PROBLEM STATEMENT: I would like the lines below, from the one with "L98I and N99S beside" through the one with "V50A next to target L75.", copied exactly and without any pictures.
-- DATA RECORDS follows --
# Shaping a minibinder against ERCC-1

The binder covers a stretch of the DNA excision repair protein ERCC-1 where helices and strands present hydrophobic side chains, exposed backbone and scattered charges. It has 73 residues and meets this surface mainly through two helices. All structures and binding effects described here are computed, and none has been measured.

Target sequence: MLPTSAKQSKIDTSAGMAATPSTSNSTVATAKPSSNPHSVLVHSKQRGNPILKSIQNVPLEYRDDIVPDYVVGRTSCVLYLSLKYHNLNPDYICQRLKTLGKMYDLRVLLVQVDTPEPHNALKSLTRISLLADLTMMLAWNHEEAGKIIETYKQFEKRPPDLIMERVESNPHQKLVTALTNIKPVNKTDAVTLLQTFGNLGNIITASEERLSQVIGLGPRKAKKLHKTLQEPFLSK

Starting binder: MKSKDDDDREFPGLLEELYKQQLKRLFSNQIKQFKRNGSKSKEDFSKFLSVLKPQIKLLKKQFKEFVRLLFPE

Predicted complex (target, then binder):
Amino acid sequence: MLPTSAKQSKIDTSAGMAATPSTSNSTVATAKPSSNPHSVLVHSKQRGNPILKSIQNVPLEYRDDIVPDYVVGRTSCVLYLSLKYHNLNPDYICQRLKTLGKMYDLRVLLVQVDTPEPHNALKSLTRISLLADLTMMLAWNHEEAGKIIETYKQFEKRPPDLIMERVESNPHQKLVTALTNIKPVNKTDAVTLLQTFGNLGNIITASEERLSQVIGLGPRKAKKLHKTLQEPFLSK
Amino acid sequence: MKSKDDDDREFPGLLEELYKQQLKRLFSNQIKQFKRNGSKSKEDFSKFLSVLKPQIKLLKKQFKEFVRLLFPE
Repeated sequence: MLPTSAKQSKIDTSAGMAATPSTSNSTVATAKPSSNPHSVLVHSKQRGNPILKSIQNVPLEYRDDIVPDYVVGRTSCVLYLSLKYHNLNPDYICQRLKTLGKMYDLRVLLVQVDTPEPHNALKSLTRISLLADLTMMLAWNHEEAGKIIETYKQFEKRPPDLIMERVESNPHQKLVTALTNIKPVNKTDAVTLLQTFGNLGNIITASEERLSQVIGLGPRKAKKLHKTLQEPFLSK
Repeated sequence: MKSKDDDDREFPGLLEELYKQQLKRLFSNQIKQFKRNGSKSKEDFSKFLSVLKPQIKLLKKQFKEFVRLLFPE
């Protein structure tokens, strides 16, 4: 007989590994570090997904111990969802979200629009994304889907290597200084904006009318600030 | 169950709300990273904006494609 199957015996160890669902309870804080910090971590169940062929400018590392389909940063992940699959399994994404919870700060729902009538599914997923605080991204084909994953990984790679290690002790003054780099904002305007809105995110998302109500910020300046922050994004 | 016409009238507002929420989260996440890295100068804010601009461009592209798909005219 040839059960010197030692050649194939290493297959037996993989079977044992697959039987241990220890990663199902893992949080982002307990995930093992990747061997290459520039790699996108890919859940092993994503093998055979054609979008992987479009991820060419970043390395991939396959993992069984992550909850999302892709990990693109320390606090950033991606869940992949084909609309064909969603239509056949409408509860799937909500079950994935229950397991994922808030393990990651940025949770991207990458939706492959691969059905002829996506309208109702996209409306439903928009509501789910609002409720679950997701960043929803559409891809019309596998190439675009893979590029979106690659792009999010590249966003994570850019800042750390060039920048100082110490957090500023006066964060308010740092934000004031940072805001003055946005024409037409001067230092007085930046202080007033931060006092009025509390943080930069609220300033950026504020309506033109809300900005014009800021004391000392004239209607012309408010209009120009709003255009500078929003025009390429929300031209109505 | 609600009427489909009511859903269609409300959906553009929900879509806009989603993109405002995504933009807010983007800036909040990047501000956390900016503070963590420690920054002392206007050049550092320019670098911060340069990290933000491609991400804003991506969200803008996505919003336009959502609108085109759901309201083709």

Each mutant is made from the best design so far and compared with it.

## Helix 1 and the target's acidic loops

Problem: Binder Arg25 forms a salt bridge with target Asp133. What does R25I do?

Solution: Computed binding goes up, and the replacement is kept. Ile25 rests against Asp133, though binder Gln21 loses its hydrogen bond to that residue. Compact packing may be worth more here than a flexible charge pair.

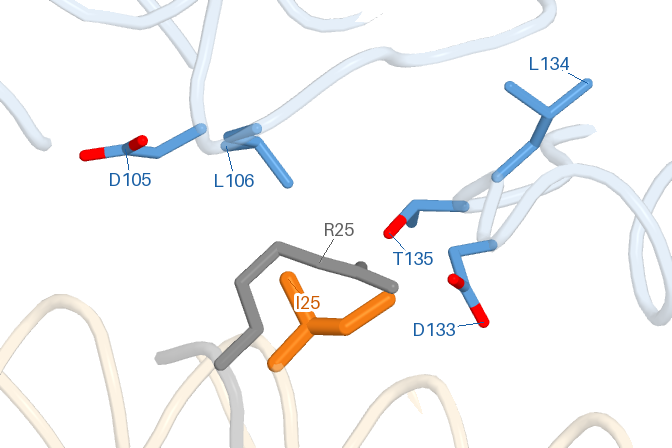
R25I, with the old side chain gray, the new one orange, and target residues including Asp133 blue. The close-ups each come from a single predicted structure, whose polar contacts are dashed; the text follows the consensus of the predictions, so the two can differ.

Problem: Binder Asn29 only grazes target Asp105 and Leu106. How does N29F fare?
-- DATA RECORDS concluded --
-- DATA RECORDS follows --
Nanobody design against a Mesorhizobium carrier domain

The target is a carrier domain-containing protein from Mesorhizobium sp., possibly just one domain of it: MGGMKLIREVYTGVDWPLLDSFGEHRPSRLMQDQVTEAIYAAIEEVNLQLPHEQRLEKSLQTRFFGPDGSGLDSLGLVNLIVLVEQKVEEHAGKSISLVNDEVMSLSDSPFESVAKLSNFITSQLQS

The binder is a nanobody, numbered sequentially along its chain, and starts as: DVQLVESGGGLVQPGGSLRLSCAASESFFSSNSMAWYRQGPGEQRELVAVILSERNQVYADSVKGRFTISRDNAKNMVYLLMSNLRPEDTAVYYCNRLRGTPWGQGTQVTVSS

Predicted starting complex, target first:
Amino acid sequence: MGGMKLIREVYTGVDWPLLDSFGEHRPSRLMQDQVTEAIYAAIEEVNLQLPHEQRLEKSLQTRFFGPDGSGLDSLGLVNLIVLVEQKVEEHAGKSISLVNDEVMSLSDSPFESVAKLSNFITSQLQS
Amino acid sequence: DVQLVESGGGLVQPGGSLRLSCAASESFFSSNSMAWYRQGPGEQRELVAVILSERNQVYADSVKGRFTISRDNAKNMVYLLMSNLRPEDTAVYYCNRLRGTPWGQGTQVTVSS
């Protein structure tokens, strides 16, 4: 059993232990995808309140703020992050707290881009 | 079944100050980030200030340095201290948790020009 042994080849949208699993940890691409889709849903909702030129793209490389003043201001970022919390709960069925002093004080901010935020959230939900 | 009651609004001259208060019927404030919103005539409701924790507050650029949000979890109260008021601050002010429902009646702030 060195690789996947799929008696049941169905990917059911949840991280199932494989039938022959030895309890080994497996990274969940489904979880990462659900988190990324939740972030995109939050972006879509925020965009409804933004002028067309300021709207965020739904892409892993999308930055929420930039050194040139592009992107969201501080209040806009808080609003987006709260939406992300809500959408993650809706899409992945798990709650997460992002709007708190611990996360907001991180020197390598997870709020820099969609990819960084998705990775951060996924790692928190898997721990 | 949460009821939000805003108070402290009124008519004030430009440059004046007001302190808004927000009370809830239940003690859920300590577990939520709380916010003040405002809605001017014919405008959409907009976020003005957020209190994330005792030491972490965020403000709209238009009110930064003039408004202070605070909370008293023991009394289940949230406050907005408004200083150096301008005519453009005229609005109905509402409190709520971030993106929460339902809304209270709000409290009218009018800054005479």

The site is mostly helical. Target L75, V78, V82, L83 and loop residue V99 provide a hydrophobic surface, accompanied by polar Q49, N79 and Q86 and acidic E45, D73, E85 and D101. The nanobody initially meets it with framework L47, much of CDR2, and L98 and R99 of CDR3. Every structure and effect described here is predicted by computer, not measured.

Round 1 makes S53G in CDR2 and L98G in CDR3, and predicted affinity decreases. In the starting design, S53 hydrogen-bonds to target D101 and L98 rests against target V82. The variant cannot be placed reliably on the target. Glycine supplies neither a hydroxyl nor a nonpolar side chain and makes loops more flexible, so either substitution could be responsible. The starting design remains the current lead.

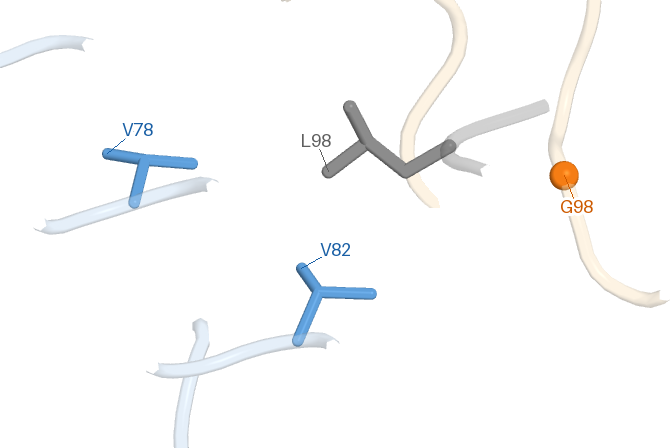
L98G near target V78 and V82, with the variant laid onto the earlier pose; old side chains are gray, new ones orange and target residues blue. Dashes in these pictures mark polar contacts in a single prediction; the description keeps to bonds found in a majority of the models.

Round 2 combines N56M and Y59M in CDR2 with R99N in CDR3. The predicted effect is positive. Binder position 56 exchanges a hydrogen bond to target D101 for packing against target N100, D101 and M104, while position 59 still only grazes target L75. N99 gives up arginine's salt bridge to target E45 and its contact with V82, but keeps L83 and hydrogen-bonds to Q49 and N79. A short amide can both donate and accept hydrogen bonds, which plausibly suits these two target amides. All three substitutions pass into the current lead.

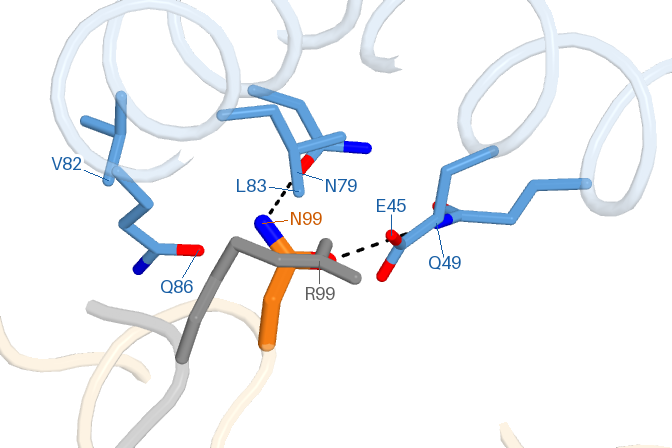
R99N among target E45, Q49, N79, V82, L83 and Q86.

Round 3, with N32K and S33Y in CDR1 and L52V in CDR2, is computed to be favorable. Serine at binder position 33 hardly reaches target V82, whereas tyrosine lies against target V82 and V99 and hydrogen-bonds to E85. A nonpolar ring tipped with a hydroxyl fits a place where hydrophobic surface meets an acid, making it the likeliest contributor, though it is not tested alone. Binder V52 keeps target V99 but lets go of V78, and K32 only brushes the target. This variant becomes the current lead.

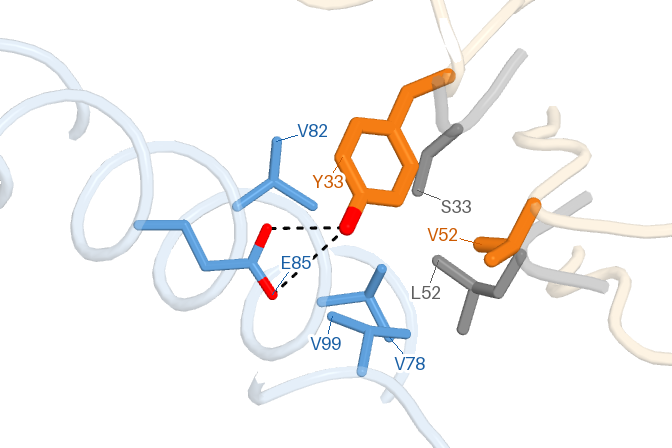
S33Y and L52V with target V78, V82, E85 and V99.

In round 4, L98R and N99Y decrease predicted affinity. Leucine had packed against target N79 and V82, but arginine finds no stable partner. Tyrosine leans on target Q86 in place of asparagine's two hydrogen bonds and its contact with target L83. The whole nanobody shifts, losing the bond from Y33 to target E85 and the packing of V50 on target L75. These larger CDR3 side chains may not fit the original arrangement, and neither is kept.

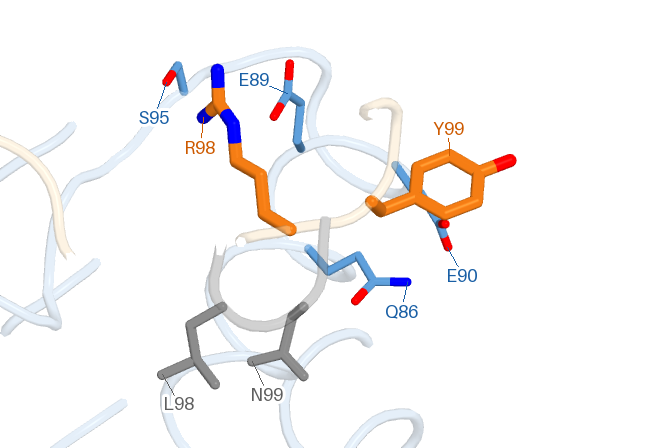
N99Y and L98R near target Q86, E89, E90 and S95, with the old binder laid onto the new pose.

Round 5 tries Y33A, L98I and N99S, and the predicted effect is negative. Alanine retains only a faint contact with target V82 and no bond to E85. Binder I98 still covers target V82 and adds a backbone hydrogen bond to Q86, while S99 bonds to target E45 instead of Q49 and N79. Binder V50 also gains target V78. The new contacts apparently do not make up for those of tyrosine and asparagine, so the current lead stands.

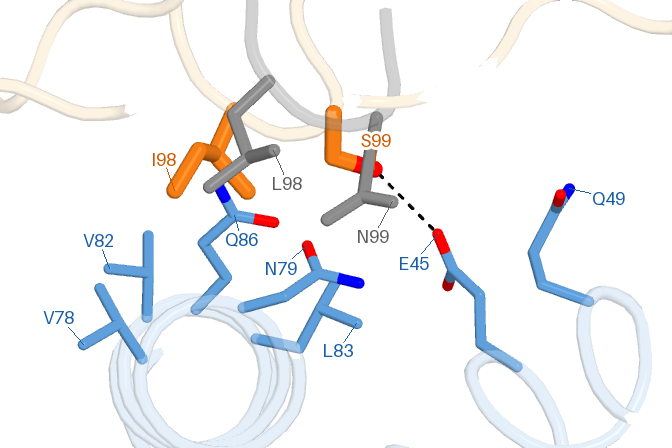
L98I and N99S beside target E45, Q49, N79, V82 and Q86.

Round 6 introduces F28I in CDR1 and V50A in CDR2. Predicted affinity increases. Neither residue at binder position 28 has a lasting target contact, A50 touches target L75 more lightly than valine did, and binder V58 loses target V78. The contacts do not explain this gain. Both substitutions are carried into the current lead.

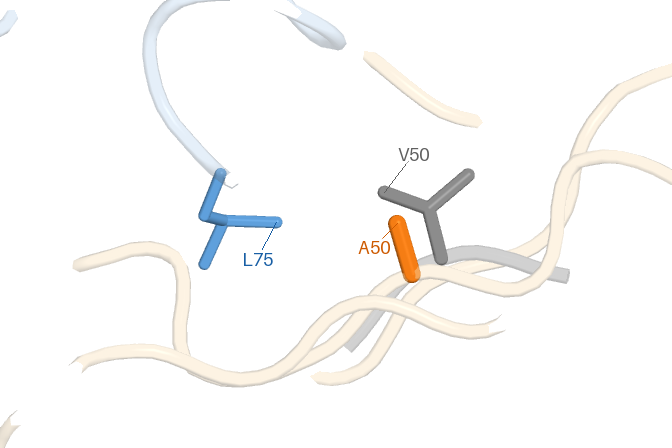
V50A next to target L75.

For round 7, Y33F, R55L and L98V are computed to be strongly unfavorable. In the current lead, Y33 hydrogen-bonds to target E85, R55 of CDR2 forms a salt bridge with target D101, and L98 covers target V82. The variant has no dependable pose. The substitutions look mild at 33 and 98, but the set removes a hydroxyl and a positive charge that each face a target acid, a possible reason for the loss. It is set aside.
-- DATA RECORDS concluded --
SOLUTION FOR THIS EXERCISE:
L98I and N99S beside target E45, Q49, N79, V82 and Q86.

Round 6 introduces F28I in CDR1 and V50A in CDR2. Predicted affinity increases. Neither residue at binder position 28 has a lasting target contact, A50 touches target L75 more lightly than valine did, and binder V58 loses target V78. The contacts do not explain this gain. Both substitutions are carried into the current lead.

V50A next to target L75.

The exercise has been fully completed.